我々の方法は、平均的な生化学者が固定化された金属親和性クロマトグラフィーを使用して分離されたサンプルが遷移金属で汚染されているかどうかを迅速に判断することを可能にするので、重要である。主な利点は、アッセイを行うことができる容易さです。このアッセイは、ほとんどの生化学ラボに共通する計器と技術を使用しており、簡単かつ迅速に実装できます。
この記事では、ニッケル NTA カラムで分離されたサンプルにこの方法を適用しますが、この方法は他の金属アフィニティ樹脂と共に使用できます。初めてユーザーは、既知の濃度のニッケルストック溶液でこの方法を試してみてください。これにより、スペクトルの変化に示されたワークフロー、サンプルカラー、および樹脂に慣れ親しみます。
手順を実証するには、私の研究室の技術者コール・スウェインです。まず、UV-Vis分光光度計をオンにしてウォームアップします。280ナノメートルの光吸光度を有するダイオードアレイUV-Vis分光光度計を用いて、タンパク質を定量化する測定対象のクロマトグラフィー画を決定する。
トリス、HEPES、MOPS、リン酸緩衝液など、7~12の間のPHを有する10~100ミリモルのサンプルバッファーを得る。調製したストック溶液の1ミリリットルごとに120ミリグラムのHNB試薬を用いて、サンプルバッファー内のHNB分散液の体積分量で12%の重量を調製する。
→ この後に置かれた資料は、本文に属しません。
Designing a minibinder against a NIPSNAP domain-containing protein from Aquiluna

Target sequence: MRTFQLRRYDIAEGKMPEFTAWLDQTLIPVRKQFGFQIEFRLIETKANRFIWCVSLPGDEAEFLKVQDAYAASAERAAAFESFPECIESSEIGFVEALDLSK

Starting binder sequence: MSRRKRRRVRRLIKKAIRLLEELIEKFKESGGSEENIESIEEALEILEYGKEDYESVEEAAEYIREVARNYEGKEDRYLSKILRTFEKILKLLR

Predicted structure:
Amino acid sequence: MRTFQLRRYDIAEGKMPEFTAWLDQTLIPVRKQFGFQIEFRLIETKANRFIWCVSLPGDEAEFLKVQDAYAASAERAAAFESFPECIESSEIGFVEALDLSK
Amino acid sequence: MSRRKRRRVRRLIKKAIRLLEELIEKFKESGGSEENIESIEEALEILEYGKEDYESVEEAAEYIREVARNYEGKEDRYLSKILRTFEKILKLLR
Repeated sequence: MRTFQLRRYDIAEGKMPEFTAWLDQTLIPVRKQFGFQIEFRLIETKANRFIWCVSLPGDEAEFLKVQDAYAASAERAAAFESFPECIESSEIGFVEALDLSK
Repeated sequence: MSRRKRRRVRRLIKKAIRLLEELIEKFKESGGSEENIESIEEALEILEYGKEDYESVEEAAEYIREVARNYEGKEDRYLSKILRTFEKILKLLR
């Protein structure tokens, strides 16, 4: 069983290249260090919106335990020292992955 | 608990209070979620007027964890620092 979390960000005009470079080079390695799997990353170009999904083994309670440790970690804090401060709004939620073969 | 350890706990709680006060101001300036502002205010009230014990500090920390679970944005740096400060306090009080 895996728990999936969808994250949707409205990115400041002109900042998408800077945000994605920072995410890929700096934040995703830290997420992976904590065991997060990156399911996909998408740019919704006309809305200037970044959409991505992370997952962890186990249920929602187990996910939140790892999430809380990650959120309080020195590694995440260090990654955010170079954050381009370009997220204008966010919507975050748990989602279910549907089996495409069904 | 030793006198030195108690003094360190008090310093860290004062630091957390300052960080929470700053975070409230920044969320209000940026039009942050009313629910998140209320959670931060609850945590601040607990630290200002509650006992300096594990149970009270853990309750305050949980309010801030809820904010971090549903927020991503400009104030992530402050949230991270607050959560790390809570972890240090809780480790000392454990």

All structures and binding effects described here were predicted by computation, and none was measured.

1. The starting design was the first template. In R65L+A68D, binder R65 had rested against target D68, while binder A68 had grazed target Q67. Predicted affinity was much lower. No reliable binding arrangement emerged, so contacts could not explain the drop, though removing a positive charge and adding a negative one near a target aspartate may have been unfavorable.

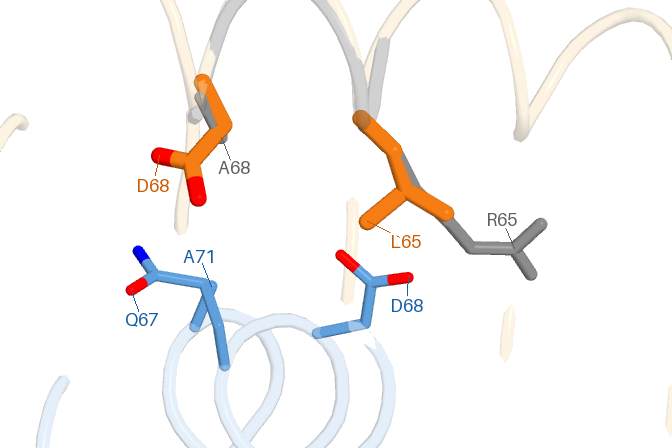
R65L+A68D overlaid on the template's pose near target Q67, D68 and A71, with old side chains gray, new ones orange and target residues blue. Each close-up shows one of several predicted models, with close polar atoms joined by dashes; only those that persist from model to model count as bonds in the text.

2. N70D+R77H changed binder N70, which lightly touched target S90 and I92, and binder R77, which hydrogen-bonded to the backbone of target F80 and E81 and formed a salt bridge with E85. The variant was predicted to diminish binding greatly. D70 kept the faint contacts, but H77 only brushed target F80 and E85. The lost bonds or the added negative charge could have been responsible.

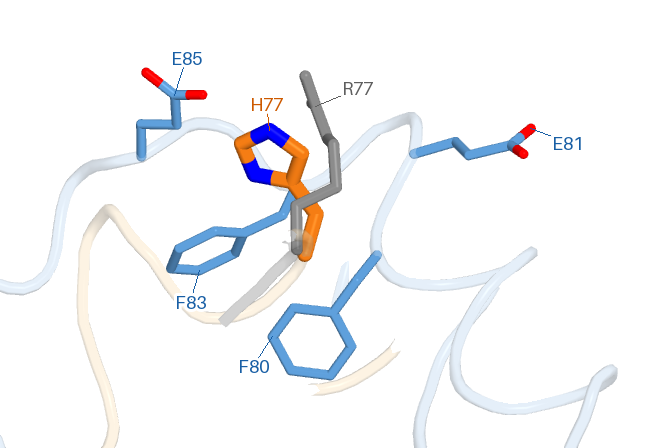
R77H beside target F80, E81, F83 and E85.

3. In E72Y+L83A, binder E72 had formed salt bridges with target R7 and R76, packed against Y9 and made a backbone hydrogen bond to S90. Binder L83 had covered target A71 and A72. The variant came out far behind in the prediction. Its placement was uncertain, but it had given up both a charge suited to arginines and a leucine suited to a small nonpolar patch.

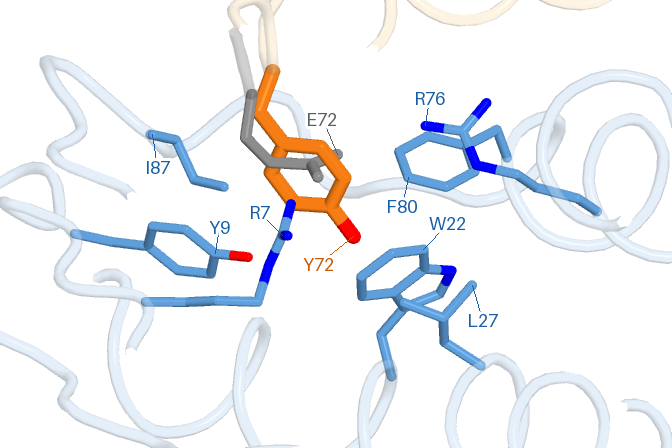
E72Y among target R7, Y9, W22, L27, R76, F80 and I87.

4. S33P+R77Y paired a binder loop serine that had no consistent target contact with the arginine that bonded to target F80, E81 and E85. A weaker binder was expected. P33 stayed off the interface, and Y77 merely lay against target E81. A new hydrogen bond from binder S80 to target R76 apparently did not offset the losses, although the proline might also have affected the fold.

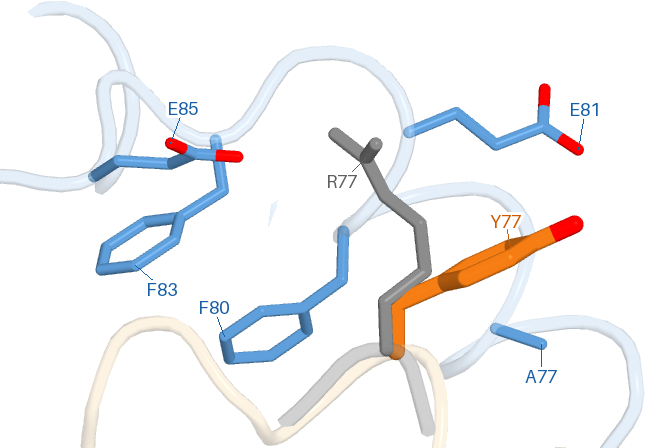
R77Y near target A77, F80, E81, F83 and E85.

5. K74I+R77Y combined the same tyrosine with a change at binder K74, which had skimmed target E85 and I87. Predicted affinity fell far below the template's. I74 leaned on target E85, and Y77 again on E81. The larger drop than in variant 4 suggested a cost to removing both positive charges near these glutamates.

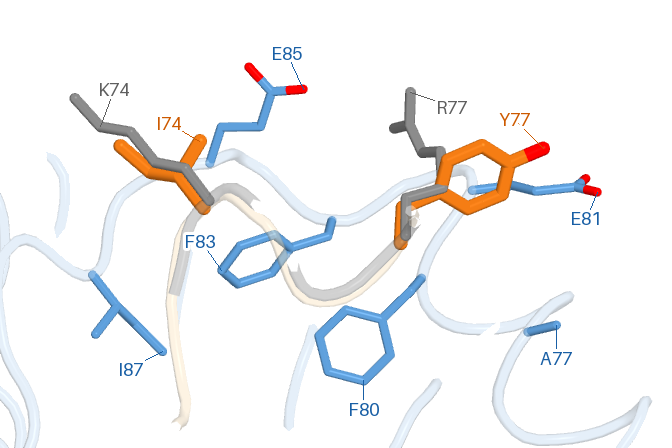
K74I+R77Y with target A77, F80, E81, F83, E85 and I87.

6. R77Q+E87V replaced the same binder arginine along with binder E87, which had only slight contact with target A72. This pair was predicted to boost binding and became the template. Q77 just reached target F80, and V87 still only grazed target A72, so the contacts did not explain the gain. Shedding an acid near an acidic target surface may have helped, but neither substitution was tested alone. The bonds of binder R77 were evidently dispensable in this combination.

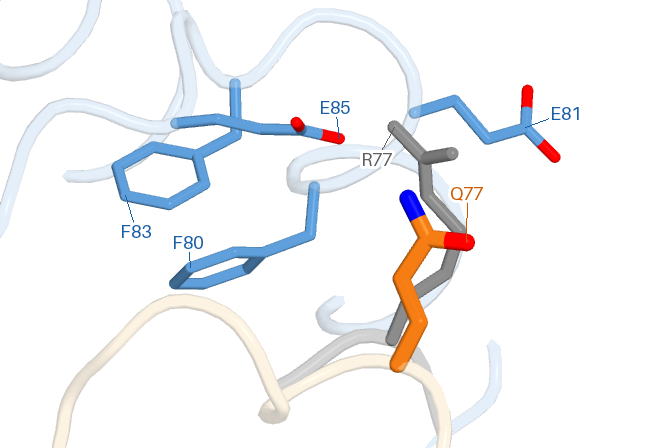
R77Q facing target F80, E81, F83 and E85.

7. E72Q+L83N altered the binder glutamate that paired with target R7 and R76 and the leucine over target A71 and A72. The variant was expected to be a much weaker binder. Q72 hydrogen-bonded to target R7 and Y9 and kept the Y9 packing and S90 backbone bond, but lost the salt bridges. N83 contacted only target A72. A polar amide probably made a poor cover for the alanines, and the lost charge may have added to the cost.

647ナノメートルでデータを収集するために分光光度計を設定します。
サンプルバッファーで満たされたクベットを使用して、分光光度計をブランクにします。合計アッセイ量のミリリットル当たり50マイクロリットルのHNBストックを含むキュベットで制御溶液を調製します。コントロールを室温で最低3分間インキュベートします。
コントロールサンプルの吸光度を647ナノメートルで測定し、記録します。サンプルバッファーと適切に希釈したタンパク質画分の 2850 マイクロリットルと HNB ストックの 150 マイクロリットルを混合することによってアッセイサンプルを準備します。サンプルを室温で最低3分間インキュベートします。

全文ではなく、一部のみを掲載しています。